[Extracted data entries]
****************
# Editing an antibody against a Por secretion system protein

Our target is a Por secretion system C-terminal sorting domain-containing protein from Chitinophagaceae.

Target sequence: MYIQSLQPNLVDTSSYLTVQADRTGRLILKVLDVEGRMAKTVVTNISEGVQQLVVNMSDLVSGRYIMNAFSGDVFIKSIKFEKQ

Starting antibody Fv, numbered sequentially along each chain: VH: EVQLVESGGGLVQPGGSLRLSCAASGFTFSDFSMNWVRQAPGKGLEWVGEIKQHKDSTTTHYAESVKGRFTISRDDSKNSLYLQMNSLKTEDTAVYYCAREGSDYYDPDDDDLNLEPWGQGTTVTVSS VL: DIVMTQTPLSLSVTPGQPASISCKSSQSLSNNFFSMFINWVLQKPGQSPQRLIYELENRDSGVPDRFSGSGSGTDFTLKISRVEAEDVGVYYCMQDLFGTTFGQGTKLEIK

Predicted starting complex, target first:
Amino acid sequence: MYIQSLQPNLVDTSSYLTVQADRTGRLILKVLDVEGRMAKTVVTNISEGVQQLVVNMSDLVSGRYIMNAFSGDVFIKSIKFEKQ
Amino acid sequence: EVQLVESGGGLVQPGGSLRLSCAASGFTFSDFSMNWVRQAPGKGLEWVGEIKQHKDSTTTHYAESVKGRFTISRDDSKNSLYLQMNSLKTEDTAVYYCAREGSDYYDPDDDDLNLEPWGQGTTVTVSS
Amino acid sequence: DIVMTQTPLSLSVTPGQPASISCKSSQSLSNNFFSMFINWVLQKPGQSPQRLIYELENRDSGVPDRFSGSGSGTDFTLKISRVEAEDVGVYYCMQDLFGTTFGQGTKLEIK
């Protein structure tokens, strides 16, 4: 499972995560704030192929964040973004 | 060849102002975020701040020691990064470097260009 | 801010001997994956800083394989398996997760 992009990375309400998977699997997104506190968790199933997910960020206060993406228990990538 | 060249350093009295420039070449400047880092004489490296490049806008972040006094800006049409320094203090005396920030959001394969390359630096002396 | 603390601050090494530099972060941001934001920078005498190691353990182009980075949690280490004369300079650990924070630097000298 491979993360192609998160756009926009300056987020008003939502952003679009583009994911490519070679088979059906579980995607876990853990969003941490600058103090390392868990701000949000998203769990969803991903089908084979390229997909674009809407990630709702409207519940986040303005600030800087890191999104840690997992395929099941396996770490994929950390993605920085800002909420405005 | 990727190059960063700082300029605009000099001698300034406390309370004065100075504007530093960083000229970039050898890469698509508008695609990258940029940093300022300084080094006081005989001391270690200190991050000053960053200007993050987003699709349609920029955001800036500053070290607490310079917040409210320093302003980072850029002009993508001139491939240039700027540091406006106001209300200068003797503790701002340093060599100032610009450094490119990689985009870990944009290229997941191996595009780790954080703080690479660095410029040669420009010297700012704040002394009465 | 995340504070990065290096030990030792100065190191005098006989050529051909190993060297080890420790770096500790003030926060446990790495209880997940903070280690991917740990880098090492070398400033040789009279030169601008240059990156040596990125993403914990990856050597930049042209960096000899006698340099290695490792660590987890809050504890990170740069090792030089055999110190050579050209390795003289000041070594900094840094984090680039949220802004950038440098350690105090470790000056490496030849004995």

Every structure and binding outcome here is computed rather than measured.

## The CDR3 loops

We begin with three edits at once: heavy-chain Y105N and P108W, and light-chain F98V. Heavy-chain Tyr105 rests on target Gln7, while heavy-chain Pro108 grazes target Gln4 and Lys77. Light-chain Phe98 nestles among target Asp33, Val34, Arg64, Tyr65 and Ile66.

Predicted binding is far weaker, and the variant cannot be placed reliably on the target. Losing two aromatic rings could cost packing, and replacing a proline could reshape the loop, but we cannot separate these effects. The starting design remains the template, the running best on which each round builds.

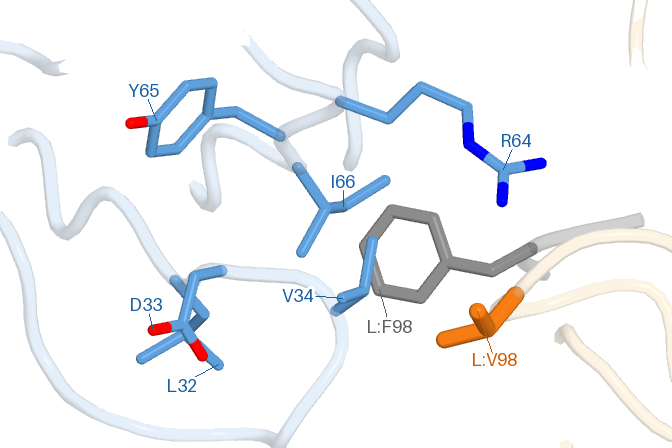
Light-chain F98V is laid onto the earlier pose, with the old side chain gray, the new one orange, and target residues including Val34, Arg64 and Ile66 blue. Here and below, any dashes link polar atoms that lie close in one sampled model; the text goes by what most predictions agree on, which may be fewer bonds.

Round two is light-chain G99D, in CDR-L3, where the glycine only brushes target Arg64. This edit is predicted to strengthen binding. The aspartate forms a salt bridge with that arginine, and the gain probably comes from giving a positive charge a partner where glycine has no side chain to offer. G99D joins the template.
****************
### TRY IT
Out of the preceding entries, pull each line that contains the word "acid".

### RESULT FOR THIS TASK
Amino acid sequence: MYIQSLQPNLVDTSSYLTVQADRTGRLILKVLDVEGRMAKTVVTNISEGVQQLVVNMSDLVSGRYIMNAFSGDVFIKSIKFEKQ
Amino acid sequence: EVQLVESGGGLVQPGGSLRLSCAASGFTFSDFSMNWVRQAPGKGLEWVGEIKQHKDSTTTHYAESVKGRFTISRDDSKNSLYLQMNSLKTEDTAVYYCAREGSDYYDPDDDDLNLEPWGQGTTVTVSS
Amino acid sequence: DIVMTQTPLSLSVTPGQPASISCKSSQSLSNNFFSMFINWVLQKPGQSPQRLIYELENRDSGVPDRFSGSGSGTDFTLKISRVEAEDVGVYYCMQDLFGTTFGQGTKLEIK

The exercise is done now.